The efficacy of antisecretory drugs for LDA-induced peptic ulcers has also been proved in RCT. PPI therapy is recommended for the prevention of LDA-induced peptic ulcers in at-risk groups, and is reported to be associated with lower risks of upper-GI bleeding and hospitalization due to GI complications.

Furthermore, as gastroprotection spreads, the bleeding pattern due to NSAID/LDA-induced GI injuries appears to be changing from upper GI to lower GI. Further studies to identify the risk factors for NSAID/LDA-induced lower-GI injuries are required. As for the safe prescription of NSAIDs/LDA, preventive strategies for lower-GI risk are also required, in addition to CV risk and upper-GI risk.

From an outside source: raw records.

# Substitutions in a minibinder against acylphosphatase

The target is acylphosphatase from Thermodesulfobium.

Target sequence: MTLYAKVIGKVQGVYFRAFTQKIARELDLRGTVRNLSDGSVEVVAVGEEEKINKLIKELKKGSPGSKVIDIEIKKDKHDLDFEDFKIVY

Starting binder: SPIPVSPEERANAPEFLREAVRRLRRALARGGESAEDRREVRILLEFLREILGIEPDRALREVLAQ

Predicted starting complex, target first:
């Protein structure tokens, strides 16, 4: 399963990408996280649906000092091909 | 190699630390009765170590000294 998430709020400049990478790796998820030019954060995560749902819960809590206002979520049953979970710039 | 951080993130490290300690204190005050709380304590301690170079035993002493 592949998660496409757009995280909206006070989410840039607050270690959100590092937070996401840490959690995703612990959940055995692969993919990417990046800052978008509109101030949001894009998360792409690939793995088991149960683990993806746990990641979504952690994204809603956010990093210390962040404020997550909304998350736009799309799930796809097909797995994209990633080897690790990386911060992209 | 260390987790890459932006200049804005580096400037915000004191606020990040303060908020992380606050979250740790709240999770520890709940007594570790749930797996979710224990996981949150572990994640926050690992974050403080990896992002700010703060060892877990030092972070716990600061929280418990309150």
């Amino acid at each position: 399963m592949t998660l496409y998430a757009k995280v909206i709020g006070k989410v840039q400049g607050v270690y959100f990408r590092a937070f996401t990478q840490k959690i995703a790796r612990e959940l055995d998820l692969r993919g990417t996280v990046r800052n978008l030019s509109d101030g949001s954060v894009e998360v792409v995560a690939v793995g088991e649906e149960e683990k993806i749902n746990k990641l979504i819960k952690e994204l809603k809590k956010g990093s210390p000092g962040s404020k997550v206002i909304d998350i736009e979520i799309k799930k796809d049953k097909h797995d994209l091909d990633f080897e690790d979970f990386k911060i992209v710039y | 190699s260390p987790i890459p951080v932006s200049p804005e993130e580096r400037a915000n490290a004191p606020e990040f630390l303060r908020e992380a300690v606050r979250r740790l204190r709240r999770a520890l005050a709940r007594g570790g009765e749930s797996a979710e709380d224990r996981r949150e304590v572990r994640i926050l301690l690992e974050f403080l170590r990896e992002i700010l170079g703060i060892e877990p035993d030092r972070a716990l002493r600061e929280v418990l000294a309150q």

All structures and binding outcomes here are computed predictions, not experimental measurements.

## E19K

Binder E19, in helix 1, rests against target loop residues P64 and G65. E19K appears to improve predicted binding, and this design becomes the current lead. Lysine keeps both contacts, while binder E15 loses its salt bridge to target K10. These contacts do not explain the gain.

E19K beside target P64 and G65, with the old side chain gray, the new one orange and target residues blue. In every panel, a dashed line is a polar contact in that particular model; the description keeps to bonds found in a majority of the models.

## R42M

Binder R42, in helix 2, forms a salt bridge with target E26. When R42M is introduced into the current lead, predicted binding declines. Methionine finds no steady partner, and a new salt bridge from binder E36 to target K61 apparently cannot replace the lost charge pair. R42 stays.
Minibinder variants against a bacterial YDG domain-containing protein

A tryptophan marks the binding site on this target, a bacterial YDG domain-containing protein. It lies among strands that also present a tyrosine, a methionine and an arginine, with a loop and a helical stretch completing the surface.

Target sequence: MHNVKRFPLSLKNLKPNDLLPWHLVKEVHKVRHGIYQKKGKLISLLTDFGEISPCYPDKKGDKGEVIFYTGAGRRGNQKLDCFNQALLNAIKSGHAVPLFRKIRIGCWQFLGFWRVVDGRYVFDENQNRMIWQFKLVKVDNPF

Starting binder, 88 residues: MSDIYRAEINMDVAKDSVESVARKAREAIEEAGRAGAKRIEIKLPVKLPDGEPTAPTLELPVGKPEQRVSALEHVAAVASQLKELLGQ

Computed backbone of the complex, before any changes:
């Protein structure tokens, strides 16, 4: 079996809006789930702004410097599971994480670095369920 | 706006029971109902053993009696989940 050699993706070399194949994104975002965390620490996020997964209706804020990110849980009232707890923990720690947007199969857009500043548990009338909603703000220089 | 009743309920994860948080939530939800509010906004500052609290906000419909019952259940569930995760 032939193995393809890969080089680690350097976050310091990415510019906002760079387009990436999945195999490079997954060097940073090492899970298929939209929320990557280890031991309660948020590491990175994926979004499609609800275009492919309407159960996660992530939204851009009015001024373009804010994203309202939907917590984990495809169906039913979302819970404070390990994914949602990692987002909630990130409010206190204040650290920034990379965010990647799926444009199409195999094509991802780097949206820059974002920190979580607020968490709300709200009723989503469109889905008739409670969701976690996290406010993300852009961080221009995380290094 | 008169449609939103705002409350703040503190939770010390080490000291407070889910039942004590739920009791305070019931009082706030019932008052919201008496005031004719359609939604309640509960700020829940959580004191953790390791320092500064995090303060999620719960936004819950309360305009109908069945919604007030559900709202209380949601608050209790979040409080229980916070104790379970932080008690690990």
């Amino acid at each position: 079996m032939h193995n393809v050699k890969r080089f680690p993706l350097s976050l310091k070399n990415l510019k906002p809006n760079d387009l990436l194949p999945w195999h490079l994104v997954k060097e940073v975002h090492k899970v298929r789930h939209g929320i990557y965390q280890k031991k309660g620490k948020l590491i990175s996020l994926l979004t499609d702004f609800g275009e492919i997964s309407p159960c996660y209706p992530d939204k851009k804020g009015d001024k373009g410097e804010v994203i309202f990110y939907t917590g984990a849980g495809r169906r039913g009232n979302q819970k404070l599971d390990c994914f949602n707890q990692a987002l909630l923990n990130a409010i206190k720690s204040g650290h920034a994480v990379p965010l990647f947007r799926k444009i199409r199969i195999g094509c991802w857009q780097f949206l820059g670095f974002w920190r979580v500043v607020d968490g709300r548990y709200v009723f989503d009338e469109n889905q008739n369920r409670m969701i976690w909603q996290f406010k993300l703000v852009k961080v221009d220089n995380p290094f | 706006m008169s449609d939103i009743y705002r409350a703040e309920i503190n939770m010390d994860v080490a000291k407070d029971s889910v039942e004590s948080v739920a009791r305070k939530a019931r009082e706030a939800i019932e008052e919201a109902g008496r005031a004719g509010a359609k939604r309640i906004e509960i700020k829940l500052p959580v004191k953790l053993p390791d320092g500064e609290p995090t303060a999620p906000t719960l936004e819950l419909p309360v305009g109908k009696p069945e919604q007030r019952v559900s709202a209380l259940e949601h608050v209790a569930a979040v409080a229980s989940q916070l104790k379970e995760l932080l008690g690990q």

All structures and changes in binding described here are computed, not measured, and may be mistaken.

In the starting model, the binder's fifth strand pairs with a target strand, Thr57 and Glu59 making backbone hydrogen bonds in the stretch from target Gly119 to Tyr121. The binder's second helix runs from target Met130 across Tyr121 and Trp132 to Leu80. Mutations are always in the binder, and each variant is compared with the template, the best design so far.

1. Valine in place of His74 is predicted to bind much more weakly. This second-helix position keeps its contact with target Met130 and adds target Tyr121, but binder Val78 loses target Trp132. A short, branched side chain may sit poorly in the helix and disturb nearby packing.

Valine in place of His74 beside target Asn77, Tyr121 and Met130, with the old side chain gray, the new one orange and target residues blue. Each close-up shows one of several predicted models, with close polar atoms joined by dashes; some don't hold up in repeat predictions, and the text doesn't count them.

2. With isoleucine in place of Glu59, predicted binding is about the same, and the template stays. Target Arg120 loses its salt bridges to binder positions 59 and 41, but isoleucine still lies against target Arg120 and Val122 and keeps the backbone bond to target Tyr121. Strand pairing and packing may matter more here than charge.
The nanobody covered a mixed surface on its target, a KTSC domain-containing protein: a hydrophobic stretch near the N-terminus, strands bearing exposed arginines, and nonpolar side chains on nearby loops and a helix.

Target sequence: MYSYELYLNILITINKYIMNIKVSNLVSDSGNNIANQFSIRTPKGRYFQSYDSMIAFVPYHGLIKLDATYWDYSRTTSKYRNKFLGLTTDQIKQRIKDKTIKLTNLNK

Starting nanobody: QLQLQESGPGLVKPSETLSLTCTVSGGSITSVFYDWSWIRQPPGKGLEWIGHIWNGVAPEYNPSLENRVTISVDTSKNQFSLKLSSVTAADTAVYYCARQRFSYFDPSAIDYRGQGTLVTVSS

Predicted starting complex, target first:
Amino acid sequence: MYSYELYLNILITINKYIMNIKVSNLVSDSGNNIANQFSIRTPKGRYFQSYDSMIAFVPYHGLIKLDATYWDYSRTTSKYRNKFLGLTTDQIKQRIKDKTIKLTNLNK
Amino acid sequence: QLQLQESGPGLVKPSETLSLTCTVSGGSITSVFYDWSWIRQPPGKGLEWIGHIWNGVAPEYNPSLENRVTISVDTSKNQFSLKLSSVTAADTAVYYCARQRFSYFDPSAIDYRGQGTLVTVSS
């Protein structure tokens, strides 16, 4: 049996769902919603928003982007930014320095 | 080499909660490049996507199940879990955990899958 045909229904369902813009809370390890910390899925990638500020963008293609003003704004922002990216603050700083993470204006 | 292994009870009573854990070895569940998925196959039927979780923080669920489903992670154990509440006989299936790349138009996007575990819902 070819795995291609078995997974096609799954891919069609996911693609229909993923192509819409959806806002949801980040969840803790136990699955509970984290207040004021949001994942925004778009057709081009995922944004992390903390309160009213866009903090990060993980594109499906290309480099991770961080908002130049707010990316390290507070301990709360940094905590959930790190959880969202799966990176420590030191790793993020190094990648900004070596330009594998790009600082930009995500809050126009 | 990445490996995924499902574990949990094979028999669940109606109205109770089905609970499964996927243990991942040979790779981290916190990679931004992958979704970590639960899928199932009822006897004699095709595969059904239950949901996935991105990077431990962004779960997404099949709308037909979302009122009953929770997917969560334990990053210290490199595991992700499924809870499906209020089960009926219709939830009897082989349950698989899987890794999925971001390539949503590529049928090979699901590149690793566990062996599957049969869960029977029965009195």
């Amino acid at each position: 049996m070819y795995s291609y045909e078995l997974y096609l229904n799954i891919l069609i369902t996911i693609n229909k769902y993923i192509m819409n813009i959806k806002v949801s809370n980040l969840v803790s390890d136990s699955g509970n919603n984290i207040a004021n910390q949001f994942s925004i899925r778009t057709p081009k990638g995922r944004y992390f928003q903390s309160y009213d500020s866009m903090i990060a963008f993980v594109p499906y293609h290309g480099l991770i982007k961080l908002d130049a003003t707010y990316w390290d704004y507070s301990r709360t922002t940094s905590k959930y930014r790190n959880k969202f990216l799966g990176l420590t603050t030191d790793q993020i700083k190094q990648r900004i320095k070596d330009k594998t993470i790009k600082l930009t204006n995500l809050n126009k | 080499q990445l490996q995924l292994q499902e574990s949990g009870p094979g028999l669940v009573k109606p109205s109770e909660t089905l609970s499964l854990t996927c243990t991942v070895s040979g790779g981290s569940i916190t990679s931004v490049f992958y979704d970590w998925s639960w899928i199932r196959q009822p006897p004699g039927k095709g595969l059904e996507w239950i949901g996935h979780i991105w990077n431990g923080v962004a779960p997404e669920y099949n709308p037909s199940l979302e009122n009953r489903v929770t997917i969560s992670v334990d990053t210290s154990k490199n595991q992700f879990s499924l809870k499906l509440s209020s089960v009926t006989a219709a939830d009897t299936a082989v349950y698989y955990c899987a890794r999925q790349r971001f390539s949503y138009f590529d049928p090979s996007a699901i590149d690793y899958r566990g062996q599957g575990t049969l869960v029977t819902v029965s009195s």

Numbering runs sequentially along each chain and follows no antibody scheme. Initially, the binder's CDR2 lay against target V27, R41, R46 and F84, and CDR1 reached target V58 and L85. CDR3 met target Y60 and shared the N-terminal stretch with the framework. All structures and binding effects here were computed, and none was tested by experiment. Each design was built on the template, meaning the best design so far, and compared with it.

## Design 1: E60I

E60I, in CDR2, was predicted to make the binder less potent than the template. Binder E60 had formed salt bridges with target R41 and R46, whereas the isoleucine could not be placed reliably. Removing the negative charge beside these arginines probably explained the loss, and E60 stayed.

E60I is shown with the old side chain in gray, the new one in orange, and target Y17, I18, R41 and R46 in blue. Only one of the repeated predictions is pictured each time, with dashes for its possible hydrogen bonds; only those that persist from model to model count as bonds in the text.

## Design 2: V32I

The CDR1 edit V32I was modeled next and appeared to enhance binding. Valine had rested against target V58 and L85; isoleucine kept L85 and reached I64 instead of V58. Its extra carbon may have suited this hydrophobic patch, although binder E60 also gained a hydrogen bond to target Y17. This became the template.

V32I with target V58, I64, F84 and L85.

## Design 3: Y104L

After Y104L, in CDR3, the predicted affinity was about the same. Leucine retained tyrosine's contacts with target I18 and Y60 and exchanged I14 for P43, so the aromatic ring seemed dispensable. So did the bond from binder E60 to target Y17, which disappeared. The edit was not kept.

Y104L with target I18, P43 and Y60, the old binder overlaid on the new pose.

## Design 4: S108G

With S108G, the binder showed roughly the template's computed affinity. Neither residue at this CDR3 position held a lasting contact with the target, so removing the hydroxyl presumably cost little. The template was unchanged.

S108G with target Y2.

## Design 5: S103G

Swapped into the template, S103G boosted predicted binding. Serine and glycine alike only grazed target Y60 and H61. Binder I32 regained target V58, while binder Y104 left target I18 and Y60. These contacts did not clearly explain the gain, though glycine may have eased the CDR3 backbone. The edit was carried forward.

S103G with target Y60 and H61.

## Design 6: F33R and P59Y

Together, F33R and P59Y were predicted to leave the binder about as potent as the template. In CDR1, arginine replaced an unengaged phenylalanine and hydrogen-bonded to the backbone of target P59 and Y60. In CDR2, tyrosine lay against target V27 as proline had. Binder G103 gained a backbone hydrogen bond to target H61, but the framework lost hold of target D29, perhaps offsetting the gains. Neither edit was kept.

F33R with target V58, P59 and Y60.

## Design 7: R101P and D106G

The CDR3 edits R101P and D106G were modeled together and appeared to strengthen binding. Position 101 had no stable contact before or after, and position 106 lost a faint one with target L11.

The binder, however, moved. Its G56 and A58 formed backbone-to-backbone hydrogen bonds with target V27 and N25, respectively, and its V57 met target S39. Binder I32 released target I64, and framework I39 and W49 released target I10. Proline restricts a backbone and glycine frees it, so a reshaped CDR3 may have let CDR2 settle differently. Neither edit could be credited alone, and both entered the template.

In Japan, the preventive strategies upon the prescription of NSAIDs/LDA are expected to spread rapidly because the use of proton pump inhibitors for the prevention of recurrence of NSAID- or LDA-induced peptic ulcers and the use of COX-2 for the palliation of acute pain were recently approved under the national health insurance system. Further studies on the adherence to preventive strategies and the outcomes of adherence, which include both GI events and CV events, in the Japanese population are required.